REQUIRED WORK:
Leave out the pictures and reproduce all of the data exactly.

THE DATA:
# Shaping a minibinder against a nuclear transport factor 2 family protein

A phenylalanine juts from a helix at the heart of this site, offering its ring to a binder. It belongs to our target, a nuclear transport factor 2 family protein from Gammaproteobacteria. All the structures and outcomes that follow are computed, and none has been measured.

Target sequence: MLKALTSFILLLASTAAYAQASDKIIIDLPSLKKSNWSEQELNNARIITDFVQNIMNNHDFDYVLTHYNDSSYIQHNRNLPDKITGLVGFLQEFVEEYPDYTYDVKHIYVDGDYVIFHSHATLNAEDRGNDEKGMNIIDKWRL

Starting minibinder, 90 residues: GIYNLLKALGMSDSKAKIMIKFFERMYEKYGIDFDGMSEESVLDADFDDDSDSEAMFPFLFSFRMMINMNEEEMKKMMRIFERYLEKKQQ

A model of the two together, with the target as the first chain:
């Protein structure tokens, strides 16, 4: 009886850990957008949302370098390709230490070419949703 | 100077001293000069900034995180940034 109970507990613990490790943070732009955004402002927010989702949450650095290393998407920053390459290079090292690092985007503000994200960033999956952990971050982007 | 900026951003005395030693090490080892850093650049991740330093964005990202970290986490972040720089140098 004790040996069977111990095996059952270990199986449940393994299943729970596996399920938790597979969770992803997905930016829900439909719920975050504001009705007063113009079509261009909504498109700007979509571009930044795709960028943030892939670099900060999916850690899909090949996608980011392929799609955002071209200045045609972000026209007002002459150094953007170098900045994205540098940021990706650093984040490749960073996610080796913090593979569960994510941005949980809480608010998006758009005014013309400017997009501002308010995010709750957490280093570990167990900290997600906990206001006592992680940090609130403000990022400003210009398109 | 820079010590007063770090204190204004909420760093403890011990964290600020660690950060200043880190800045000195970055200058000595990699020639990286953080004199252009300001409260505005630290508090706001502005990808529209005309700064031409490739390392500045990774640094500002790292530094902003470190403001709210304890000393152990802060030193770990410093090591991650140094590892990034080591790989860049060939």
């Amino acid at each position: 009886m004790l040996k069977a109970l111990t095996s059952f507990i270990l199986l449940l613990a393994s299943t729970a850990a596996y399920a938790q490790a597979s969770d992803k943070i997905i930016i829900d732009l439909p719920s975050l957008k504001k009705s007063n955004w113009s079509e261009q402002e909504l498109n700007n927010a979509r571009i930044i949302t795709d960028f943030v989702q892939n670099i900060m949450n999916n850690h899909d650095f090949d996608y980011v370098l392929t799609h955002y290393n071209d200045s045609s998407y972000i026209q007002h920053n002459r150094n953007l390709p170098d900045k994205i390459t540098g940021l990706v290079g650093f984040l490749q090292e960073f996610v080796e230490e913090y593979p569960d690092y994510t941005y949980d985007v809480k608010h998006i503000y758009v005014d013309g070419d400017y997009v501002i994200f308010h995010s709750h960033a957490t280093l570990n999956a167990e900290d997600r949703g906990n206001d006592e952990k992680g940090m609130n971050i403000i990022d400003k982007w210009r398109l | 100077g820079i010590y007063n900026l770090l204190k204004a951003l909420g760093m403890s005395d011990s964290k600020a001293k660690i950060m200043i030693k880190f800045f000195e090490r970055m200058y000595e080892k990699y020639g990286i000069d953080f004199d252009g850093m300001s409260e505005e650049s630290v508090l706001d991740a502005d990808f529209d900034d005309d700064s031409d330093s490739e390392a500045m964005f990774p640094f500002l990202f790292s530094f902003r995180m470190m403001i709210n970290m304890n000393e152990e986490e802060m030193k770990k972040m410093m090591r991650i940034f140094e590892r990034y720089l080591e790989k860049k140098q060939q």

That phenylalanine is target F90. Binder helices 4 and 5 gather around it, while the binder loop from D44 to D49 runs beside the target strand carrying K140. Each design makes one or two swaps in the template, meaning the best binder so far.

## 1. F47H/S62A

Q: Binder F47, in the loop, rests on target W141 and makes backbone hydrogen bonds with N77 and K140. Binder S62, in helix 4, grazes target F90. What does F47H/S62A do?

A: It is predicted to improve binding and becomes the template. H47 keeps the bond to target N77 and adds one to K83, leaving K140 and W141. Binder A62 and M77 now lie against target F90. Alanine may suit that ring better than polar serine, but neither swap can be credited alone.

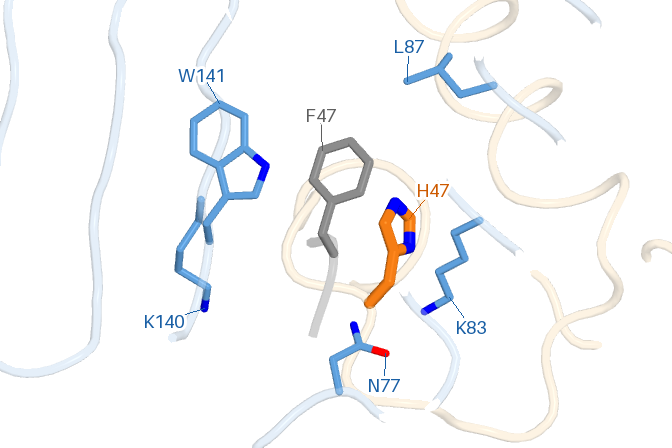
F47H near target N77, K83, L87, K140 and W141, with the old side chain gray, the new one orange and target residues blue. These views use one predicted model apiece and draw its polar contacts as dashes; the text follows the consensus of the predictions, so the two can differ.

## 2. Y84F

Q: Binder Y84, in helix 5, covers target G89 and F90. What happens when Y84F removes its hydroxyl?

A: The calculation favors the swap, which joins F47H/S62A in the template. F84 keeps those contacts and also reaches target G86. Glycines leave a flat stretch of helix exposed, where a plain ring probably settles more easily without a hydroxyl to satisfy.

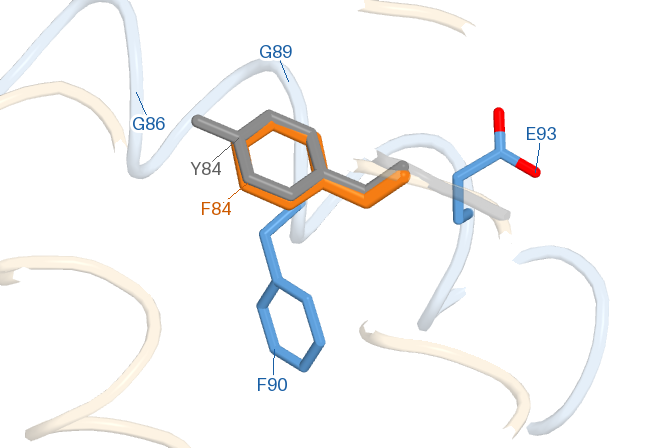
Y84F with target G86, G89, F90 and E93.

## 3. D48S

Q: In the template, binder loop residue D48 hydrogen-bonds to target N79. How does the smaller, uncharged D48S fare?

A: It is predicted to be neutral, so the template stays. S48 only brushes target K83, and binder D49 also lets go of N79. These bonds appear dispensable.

ANSWER TO THE EXERCISE:
# Shaping a minibinder against a nuclear transport factor 2 family protein

A phenylalanine juts from a helix at the heart of this site, offering its ring to a binder. It belongs to our target, a nuclear transport factor 2 family protein from Gammaproteobacteria. All the structures and outcomes that follow are computed, and none has been measured.

Target sequence: MLKALTSFILLLASTAAYAQASDKIIIDLPSLKKSNWSEQELNNARIITDFVQNIMNNHDFDYVLTHYNDSSYIQHNRNLPDKITGLVGFLQEFVEEYPDYTYDVKHIYVDGDYVIFHSHATLNAEDRGNDEKGMNIIDKWRL

Starting minibinder, 90 residues: GIYNLLKALGMSDSKAKIMIKFFERMYEKYGIDFDGMSEESVLDADFDDDSDSEAMFPFLFSFRMMINMNEEEMKKMMRIFERYLEKKQQ

A model of the two together, with the target as the first chain:
């Protein structure tokens, strides 16, 4: 009886850990957008949302370098390709230490070419949703 | 100077001293000069900034995180940034 109970507990613990490790943070732009955004402002927010989702949450650095290393998407920053390459290079090292690092985007503000994200960033999956952990971050982007 | 900026951003005395030693090490080892850093650049991740330093964005990202970290986490972040720089140098 004790040996069977111990095996059952270990199986449940393994299943729970596996399920938790597979969770992803997905930016829900439909719920975050504001009705007063113009079509261009909504498109700007979509571009930044795709960028943030892939670099900060999916850690899909090949996608980011392929799609955002071209200045045609972000026209007002002459150094953007170098900045994205540098940021990706650093984040490749960073996610080796913090593979569960994510941005949980809480608010998006758009005014013309400017997009501002308010995010709750957490280093570990167990900290997600906990206001006592992680940090609130403000990022400003210009398109 | 820079010590007063770090204190204004909420760093403890011990964290600020660690950060200043880190800045000195970055200058000595990699020639990286953080004199252009300001409260505005630290508090706001502005990808529209005309700064031409490739390392500045990774640094500002790292530094902003470190403001709210304890000393152990802060030193770990410093090591991650140094590892990034080591790989860049060939």
């Amino acid at each position: 009886m004790l040996k069977a109970l111990t095996s059952f507990i270990l199986l449940l613990a393994s299943t729970a850990a596996y399920a938790q490790a597979s969770d992803k943070i997905i930016i829900d732009l439909p719920s975050l957008k504001k009705s007063n955004w113009s079509e261009q402002e909504l498109n700007n927010a979509r571009i930044i949302t795709d960028f943030v989702q892939n670099i900060m949450n999916n850690h899909d650095f090949d996608y980011v370098l392929t799609h955002y290393n071209d200045s045609s998407y972000i026209q007002h920053n002459r150094n953007l390709p170098d900045k994205i390459t540098g940021l990706v290079g650093f984040l490749q090292e960073f996610v080796e230490e913090y593979p569960d690092y994510t941005y949980d985007v809480k608010h998006i503000y758009v005014d013309g070419d400017y997009v501002i994200f308010h995010s709750h960033a957490t280093l570990n999956a167990e900290d997600r949703g906990n206001d006592e952990k992680g940090m609130n971050i403000i990022d400003k982007w210009r398109l | 100077g820079i010590y007063n900026l770090l204190k204004a951003l909420g760093m403890s005395d011990s964290k600020a001293k660690i950060m200043i030693k880190f800045f000195e090490r970055m200058y000595e080892k990699y020639g990286i000069d953080f004199d252009g850093m300001s409260e505005e650049s630290v508090l706001d991740a502005d990808f529209d900034d005309d700064s031409d330093s490739e390392a500045m964005f990774p640094f500002l990202f790292s530094f902003r995180m470190m403001i709210n970290m304890n000393e152990e986490e802060m030193k770990k972040m410093m090591r991650i940034f140094e590892r990034y720089l080591e790989k860049k140098q060939q």

That phenylalanine is target F90. Binder helices 4 and 5 gather around it, while the binder loop from D44 to D49 runs beside the target strand carrying K140. Each design makes one or two swaps in the template, meaning the best binder so far.

## 1. F47H/S62A

Q: Binder F47, in the loop, rests on target W141 and makes backbone hydrogen bonds with N77 and K140. Binder S62, in helix 4, grazes target F90. What does F47H/S62A do?

A: It is predicted to improve binding and becomes the template. H47 keeps the bond to target N77 and adds one to K83, leaving K140 and W141. Binder A62 and M77 now lie against target F90. Alanine may suit that ring better than polar serine, but neither swap can be credited alone.

F47H near target N77, K83, L87, K140 and W141, with the old side chain gray, the new one orange and target residues blue. These views use one predicted model apiece and draw its polar contacts as dashes; the text follows the consensus of the predictions, so the two can differ.

## 2. Y84F

Q: Binder Y84, in helix 5, covers target G89 and F90. What happens when Y84F removes its hydroxyl?

A: The calculation favors the swap, which joins F47H/S62A in the template. F84 keeps those contacts and also reaches target G86. Glycines leave a flat stretch of helix exposed, where a plain ring probably settles more easily without a hydroxyl to satisfy.

Y84F with target G86, G89, F90 and E93.

## 3. D48S

Q: In the template, binder loop residue D48 hydrogen-bonds to target N79. How does the smaller, uncharged D48S fare?

A: It is predicted to be neutral, so the template stays. S48 only brushes target K83, and binder D49 also lets go of N79. These bonds appear dispensable.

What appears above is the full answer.